19 October 2012

Shameless / Bez wstydu (Filip Marczewski, 2012, Poland)

When I read the desciption of this film in the CIFF catalog, I said to myself, What's a film festival without an Eastern European incest drama? I also kind of hoped it would have the gritty intensity of a film called Zero which I had seen a while back at an EU film festival at the Siskel Center. The film isn't that kind of intense postmodern experience I anticipated, but it's a relatively entertaining melodrama featuring some strong performances, particularly from the lead actress (Agnieszka Grochowska), and a compelling subplot about a gypsy girl (Anna Próchniak) trying to break out of the rigid gender role imposed upon her by her culture.

The film begins with the protagonist Tadek eluding the conductor on a train. We glimpse the gypsy family whose story is the main subplot.
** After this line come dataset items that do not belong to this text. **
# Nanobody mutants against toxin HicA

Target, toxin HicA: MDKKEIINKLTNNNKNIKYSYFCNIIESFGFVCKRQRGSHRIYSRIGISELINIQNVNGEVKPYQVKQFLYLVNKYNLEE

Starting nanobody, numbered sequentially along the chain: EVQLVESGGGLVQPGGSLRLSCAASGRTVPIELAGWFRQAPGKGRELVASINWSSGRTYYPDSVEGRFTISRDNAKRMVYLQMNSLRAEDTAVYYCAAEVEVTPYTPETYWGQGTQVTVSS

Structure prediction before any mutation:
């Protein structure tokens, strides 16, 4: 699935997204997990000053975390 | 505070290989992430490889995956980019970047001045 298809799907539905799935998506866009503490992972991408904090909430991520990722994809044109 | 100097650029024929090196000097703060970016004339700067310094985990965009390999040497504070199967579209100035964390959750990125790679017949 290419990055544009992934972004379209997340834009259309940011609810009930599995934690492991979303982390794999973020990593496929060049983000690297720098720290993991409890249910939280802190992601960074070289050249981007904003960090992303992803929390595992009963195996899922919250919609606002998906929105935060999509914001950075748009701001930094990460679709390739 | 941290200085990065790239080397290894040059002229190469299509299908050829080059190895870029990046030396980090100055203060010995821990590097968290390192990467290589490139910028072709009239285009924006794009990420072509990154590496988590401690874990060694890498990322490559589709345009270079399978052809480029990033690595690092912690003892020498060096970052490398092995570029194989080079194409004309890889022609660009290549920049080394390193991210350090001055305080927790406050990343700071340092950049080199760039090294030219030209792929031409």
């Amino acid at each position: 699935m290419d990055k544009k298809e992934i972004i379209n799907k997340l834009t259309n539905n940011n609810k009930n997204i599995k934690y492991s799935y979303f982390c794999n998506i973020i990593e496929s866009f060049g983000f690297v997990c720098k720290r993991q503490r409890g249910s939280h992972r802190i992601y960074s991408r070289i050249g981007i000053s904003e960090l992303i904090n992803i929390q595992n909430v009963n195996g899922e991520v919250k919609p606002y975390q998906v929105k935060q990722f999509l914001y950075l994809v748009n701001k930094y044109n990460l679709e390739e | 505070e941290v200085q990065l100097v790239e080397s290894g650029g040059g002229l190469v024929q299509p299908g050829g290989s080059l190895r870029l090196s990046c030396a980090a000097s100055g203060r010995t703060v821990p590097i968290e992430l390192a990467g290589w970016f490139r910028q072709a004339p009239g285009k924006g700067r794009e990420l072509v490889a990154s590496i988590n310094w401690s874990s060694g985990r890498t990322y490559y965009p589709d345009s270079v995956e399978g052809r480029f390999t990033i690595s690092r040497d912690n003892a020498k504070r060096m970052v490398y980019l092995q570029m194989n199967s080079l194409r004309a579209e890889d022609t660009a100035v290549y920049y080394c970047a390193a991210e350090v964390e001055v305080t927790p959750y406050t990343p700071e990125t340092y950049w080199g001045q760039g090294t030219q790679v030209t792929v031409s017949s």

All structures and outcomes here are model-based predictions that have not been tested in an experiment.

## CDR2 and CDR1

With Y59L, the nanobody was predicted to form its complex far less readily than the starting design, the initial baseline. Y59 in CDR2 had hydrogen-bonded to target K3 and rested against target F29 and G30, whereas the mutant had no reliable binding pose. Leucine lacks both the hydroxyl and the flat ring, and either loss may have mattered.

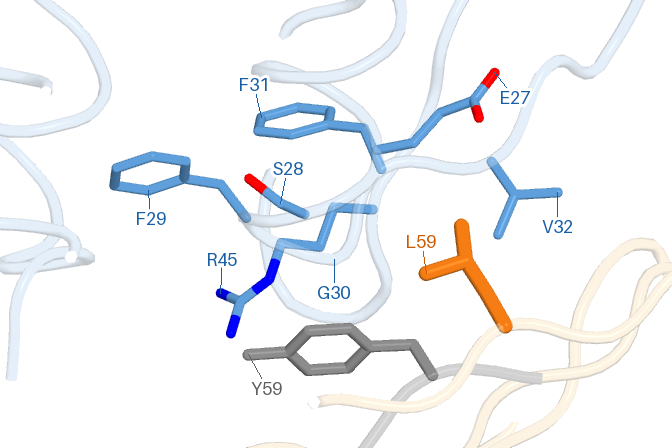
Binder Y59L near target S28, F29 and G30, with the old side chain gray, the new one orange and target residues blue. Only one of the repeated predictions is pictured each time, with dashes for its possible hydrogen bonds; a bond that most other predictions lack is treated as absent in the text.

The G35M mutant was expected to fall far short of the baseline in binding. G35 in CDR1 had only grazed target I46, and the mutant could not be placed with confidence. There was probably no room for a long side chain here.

I'm not sure how old Tadek is supposed to be but my guess is that he's about 18, as is the gypsy girl he eventually befriends. (btw, I know it's not polite to use the word gypsy, but it's the word used in the film...) He's on the way to stay with his sister who shipped him off to his aunt's house after their parents died, except she doesn't seem to know he's coming. The sister is dating a sleazy politician who is mixed up with Neo-Nazis and so forth. Naturally, the brother and sister have some unholy history and possibly some taboo desires which the sister rejects. The gypsy girl seems to fall in love with him, but he's too busy pining after his sister to pay her much notice.

I'd be surprised if the film played even in arthouse theaters in the US, but if it became available on Netflix for streaming, I imagine I'd watch it again.